:: Information given ::
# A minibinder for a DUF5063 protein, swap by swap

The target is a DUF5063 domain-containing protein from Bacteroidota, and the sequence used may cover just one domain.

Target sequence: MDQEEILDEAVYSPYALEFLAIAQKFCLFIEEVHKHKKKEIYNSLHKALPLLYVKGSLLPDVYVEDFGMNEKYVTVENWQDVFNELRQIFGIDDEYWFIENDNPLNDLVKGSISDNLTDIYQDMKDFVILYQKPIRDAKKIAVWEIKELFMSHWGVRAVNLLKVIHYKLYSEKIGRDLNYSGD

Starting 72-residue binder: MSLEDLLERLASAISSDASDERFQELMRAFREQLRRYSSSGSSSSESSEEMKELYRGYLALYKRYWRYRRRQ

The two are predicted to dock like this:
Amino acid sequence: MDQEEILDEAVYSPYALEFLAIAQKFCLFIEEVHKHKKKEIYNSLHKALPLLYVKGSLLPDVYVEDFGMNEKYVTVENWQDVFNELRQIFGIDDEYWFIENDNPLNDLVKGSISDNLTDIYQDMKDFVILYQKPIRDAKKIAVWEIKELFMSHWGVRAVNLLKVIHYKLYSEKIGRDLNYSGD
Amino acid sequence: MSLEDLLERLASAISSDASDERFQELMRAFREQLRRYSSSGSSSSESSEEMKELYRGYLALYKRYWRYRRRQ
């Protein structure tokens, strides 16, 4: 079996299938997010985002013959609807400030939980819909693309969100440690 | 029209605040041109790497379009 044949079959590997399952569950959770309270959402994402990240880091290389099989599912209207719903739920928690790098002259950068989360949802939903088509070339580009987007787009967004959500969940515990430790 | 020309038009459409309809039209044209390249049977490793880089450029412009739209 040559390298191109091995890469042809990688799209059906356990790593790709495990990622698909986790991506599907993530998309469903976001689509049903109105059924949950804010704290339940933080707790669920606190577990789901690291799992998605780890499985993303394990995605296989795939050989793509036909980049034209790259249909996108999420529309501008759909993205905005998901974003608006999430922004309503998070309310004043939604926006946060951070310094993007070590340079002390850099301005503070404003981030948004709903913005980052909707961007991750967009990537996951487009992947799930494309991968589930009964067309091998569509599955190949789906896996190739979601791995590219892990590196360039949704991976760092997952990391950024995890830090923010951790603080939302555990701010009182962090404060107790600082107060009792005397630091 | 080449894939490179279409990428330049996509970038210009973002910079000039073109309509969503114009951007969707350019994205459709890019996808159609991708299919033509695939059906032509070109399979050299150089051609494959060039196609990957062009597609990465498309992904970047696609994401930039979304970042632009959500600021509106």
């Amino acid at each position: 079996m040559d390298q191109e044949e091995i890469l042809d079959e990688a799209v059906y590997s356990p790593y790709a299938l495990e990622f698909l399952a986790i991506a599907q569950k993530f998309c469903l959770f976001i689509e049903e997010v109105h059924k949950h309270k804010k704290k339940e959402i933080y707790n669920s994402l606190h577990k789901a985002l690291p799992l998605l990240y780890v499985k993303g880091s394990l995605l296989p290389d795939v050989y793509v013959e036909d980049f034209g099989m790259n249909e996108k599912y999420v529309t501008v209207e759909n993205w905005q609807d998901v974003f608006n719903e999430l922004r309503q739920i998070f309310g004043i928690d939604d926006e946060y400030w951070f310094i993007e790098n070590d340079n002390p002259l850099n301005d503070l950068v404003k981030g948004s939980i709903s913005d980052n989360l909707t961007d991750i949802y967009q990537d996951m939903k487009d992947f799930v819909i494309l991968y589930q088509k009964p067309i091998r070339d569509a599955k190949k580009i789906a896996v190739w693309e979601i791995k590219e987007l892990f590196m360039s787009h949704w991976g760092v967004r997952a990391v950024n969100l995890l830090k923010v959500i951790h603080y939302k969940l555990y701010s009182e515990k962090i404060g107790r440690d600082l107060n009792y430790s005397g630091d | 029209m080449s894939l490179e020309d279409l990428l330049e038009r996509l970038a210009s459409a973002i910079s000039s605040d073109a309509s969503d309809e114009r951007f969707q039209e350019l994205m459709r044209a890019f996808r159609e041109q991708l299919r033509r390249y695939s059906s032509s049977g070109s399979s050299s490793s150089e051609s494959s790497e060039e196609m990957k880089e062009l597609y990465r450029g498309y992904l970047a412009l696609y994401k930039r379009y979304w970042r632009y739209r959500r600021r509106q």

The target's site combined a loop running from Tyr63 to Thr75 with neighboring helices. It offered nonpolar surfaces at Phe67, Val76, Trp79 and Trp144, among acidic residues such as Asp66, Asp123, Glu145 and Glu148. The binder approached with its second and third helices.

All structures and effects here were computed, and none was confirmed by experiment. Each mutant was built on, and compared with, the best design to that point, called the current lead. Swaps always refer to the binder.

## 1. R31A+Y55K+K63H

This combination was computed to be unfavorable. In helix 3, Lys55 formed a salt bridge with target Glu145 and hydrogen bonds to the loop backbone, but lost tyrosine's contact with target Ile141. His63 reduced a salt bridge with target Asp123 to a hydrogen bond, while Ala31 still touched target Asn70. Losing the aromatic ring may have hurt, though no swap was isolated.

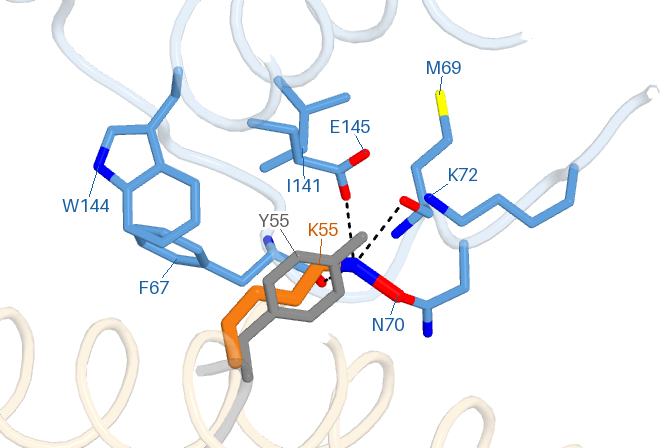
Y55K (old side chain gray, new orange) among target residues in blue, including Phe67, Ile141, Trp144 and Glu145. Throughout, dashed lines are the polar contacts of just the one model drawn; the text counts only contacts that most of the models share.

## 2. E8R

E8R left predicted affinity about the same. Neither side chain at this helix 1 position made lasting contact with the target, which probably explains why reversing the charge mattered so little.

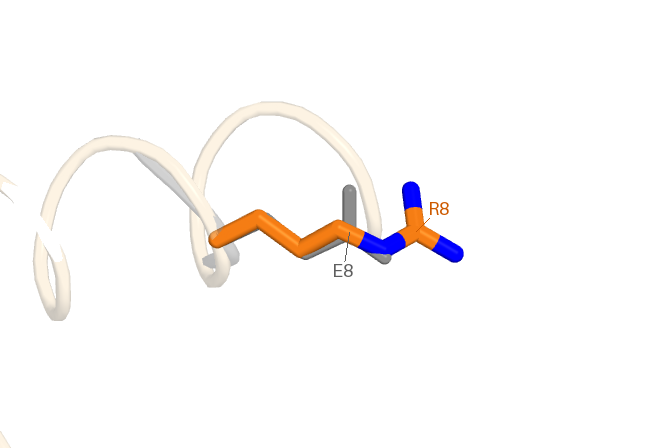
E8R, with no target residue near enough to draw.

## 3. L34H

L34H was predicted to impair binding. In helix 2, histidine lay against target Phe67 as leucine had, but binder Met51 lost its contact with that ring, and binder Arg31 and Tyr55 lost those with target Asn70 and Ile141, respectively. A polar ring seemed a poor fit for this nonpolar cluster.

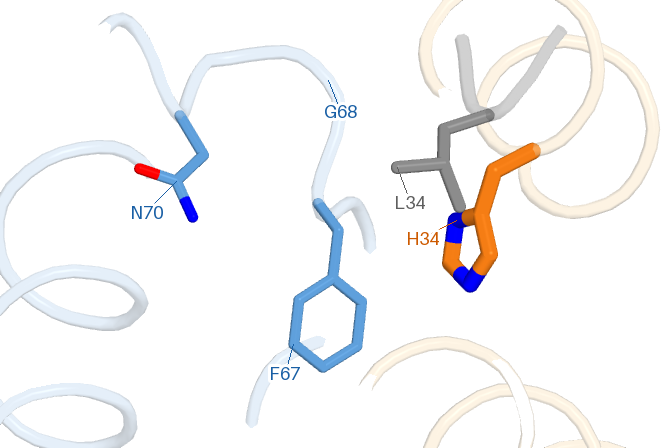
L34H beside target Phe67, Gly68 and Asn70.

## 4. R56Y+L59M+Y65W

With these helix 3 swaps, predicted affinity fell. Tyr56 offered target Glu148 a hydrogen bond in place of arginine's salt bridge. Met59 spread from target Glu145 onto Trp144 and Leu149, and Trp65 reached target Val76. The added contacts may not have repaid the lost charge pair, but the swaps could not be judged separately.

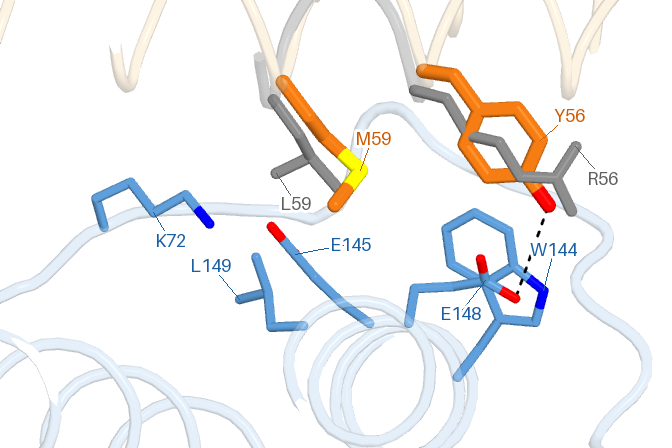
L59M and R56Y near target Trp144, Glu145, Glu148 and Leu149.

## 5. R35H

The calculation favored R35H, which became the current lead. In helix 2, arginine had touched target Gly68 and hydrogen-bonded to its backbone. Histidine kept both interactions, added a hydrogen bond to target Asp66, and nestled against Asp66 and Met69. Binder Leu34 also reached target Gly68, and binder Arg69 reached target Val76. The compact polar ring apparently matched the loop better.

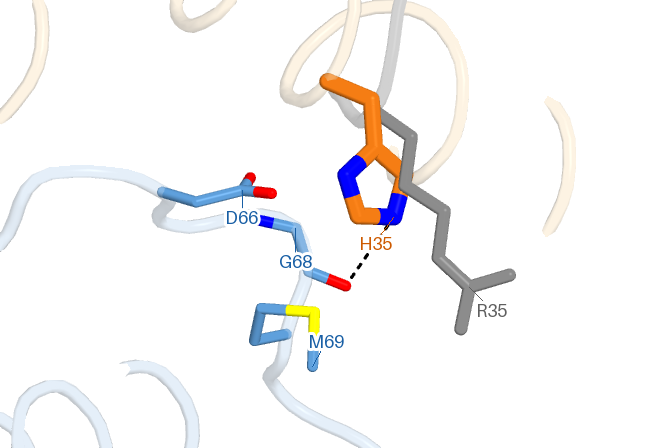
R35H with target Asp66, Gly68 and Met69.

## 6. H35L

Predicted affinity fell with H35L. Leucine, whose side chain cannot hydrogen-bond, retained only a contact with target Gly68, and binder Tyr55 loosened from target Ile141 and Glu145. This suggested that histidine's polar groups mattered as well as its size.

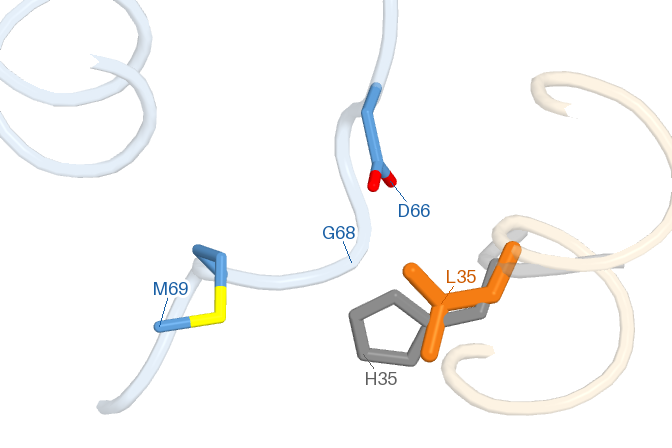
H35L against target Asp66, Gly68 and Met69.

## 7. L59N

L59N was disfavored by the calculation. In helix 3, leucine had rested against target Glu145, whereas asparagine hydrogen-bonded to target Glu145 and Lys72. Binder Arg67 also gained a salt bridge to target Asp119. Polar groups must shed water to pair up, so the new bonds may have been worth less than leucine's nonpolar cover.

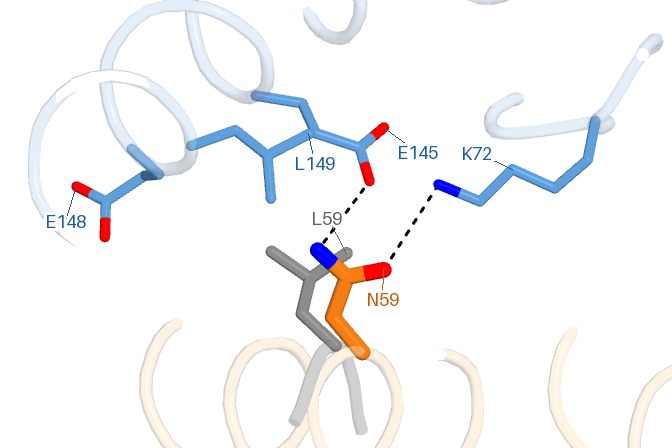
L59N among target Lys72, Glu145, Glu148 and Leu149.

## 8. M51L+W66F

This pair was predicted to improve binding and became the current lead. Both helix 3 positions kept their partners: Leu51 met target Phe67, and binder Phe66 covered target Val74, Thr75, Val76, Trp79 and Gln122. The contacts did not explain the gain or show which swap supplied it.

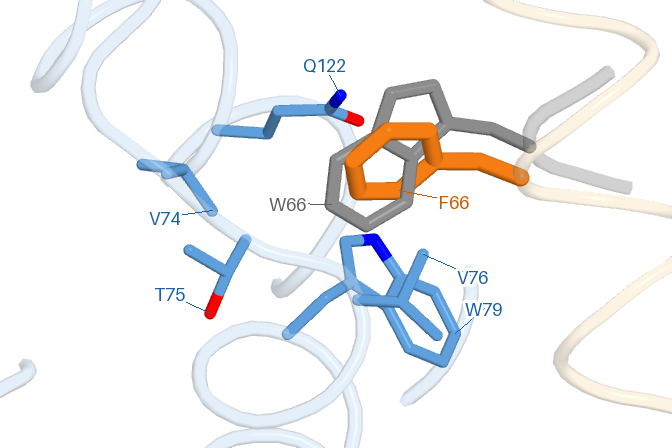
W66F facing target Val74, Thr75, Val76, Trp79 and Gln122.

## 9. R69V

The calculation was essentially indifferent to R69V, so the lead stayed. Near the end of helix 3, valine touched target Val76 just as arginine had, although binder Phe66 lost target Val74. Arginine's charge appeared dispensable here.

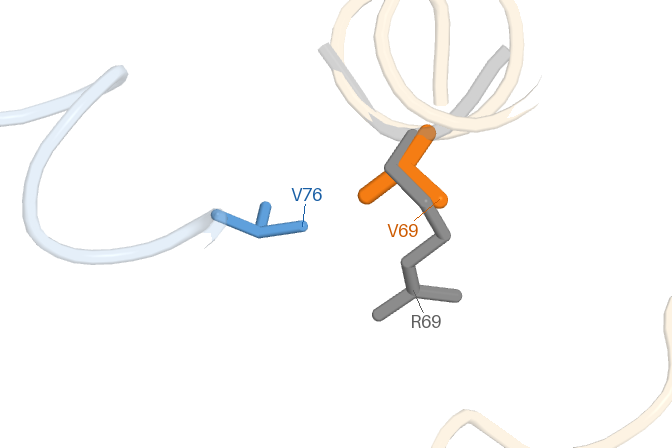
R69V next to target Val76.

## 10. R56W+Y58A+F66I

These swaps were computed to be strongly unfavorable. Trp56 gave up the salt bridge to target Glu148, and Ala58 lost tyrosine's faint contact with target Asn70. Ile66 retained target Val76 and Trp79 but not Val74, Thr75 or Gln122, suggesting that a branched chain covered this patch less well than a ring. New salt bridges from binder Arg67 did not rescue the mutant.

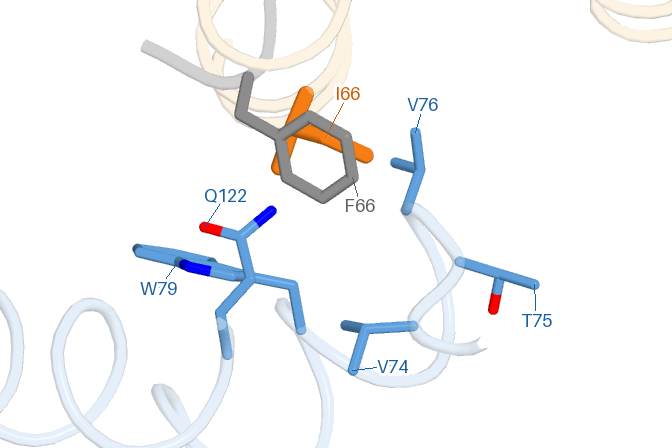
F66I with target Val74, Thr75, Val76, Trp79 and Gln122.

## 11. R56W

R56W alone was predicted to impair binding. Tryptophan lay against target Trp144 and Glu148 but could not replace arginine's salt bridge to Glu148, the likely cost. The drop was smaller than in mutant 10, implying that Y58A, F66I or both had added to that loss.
:::
| Exercise description |
Where a line of the material holds the word "affinity", copy that line.

| Response for this exercise |
E8R left predicted affinity about the same. Neither side chain at this helix 1 position made lasting contact with the target, which probably explains why reversing the charge mattered so little.
With these helix 3 swaps, predicted affinity fell. Tyr56 offered target Glu148 a hydrogen bond in place of arginine's salt bridge. Met59 spread from target Glu145 onto Trp144 and Leu149, and Trp65 reached target Val76. The added contacts may not have repaid the lost charge pair, but the swaps could not be judged separately.
Predicted affinity fell with H35L. Leucine, whose side chain cannot hydrogen-bond, retained only a contact with target Gly68, and binder Tyr55 loosened from target Ile141 and Glu145. This suggested that histidine's polar groups mattered as well as its size.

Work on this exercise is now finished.